Noteworthy

  • By Riley Redgate
  • Harry N. Abrams
  • 400 pp.
  • Reviewed by Monica Hogan
  • July 1, 2017

A young girl struggles to stand out while hiding in plain sight.

Noteworthy

Riley Redgate’s young-adult novel Noteworthy uses the competitive world of a cappella singing to explore universal coming-of-age themes such as pursuing dreams, crafting identity, and yearning to belong.

Budding singer Jordan Sun craves the spotlight, but she’s not above fading into the background when people speculate about why she broke up with her boyfriend, or why she doesn’t have the money to keep pace with the rest of her boarding-school cohort.

A Chinese-American scholarship student studying theater at a prestigious arts school in Upstate New York, Jordan needs a starring role in a major production to fill out her résumé and to prove to her mother that flying back and forth from San Francisco is worth the expense to a family with a history of relying on food stamps.

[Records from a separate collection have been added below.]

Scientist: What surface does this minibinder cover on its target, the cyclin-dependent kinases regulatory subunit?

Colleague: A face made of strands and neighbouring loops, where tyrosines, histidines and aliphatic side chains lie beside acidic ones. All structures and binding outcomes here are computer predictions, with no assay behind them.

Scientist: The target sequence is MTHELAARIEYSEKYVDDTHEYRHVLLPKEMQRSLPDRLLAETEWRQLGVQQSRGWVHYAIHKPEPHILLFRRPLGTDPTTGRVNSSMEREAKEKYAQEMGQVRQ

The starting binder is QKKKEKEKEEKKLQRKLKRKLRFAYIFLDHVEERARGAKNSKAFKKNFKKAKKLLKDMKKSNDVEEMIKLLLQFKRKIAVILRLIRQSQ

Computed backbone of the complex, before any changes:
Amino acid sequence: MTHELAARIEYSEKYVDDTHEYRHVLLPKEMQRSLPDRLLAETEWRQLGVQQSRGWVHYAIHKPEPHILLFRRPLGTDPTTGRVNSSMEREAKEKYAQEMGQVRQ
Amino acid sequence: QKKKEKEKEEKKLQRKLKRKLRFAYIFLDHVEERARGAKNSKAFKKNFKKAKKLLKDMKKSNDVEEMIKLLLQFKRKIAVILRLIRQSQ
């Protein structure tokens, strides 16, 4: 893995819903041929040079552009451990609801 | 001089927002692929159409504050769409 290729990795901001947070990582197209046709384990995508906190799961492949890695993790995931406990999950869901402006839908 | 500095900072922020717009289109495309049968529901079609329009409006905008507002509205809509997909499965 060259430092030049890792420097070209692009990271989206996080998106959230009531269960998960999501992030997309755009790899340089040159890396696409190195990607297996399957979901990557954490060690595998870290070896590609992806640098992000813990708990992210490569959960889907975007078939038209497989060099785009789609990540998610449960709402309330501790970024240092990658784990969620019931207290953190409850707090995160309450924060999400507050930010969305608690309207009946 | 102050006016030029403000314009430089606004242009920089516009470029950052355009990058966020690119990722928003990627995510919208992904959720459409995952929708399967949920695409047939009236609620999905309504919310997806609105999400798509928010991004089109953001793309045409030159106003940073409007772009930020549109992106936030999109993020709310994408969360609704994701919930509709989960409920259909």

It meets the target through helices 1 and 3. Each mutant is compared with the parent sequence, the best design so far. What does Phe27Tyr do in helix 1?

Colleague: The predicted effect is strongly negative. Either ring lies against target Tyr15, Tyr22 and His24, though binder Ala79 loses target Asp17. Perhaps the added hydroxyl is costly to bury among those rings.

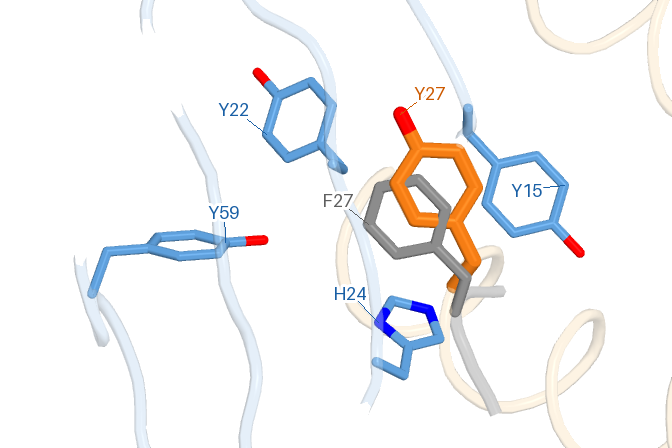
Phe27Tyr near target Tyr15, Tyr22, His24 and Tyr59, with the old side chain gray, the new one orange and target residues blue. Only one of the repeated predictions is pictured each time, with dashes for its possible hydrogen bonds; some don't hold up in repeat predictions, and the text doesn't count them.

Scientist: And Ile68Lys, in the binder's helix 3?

But at the start of her junior year, Jordan is passed over once again for even a walk-on role in the high school musical. The only opportunities left to her are for Greek monologues and experimental one-act plays.

When Jordan sees a call for an opening in a boys’ a cappella group called the Sharpshooters, she decides she has nothing to lose. She borrows a wig and a set of male clothes from the drama department, lowers her voice, calls herself a boy named Julian, and auditions as a tenor 1.

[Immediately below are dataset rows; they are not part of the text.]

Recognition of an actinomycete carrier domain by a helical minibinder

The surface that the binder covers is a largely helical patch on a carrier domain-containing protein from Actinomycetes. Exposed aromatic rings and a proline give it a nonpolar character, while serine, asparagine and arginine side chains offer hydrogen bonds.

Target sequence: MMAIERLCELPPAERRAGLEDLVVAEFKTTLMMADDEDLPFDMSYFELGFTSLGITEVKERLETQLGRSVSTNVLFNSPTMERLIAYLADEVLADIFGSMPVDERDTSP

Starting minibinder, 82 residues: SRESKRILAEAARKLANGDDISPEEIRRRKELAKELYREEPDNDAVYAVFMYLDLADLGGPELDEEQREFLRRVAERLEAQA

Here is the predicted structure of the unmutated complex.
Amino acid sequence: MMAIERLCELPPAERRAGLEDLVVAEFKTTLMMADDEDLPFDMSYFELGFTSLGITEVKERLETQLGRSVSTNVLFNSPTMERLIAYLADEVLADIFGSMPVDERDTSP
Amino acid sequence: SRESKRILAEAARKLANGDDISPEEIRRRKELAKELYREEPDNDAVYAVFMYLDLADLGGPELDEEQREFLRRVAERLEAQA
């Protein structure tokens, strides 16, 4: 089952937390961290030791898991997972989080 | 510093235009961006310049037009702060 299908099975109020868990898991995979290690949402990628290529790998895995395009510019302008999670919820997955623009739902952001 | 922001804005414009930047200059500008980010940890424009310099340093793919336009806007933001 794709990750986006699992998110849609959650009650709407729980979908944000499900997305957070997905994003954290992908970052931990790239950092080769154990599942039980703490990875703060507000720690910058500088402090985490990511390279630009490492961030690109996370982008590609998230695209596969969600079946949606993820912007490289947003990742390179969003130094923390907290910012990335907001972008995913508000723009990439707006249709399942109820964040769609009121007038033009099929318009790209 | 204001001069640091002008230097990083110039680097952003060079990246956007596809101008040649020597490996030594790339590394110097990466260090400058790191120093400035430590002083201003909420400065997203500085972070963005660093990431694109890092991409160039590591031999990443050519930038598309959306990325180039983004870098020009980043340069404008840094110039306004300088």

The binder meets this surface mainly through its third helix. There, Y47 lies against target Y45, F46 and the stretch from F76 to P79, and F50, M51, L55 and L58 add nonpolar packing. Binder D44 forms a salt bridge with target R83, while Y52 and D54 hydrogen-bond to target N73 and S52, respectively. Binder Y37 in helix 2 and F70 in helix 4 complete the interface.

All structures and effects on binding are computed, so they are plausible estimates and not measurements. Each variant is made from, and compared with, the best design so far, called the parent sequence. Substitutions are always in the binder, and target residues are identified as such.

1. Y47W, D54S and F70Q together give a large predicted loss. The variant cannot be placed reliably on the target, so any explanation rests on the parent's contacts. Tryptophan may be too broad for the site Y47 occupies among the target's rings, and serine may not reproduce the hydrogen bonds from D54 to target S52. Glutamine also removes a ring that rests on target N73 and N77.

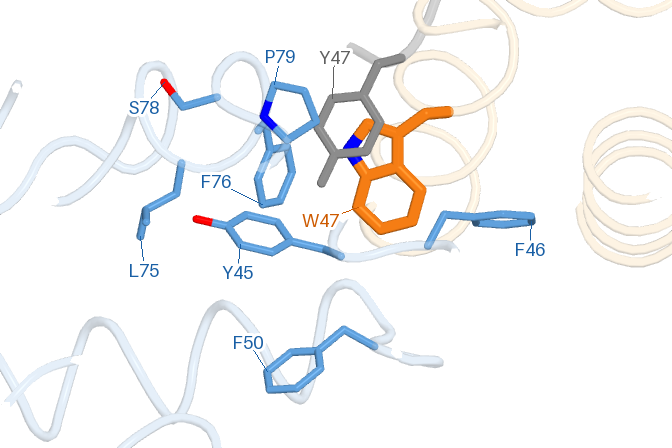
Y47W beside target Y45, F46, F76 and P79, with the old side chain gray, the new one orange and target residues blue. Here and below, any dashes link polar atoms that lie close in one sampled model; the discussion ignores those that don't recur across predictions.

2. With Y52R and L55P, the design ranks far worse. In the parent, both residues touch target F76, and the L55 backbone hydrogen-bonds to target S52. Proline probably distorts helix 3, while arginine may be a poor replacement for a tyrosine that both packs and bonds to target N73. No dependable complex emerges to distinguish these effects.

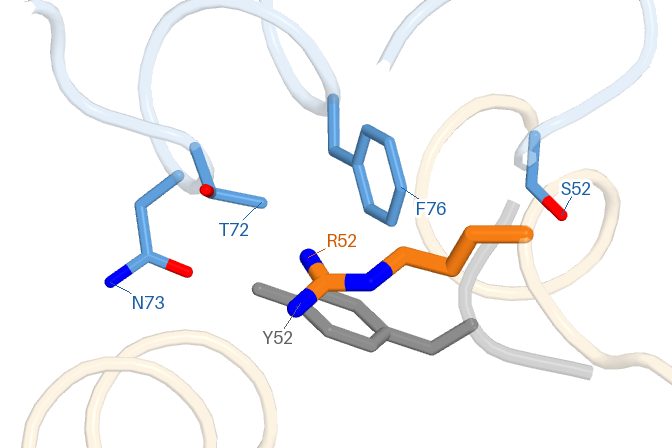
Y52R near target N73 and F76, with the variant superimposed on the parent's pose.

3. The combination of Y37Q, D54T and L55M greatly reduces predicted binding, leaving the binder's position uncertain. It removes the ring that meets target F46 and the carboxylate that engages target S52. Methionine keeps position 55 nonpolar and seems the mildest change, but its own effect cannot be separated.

After she’s initiated into the group, she’s determined to pose as a boy long enough to help the Sharpshooters win a spot touring Europe with a celebrated pop star. The school-wide a cappella competition is slated for early December.

Cue the ticking clock.

Maintaining her charade for three months requires unbelievably good fortune, but the author does a good job of giving Jordan cover. By the luck of the draw, Jordan wins a coveted single dorm room for the year. She takes theater classes in the halls of campus opposite those of the music department, where most of the boys in the a cappella group study. And she hasn’t maintained close ties with her former female roommates. Perhaps nobody from one world will recognize her in the other.

The trope of girl posing as boy is tried and true, with tales told by everyone from Shakespeare (As You Like It) to Isaac Bashevis Singer (Yentl the Yeshiva Boy). In posing as Julian, contemporary Jordan receives aid that her predecessors didn’t have access to; namely, online crossdressing tips.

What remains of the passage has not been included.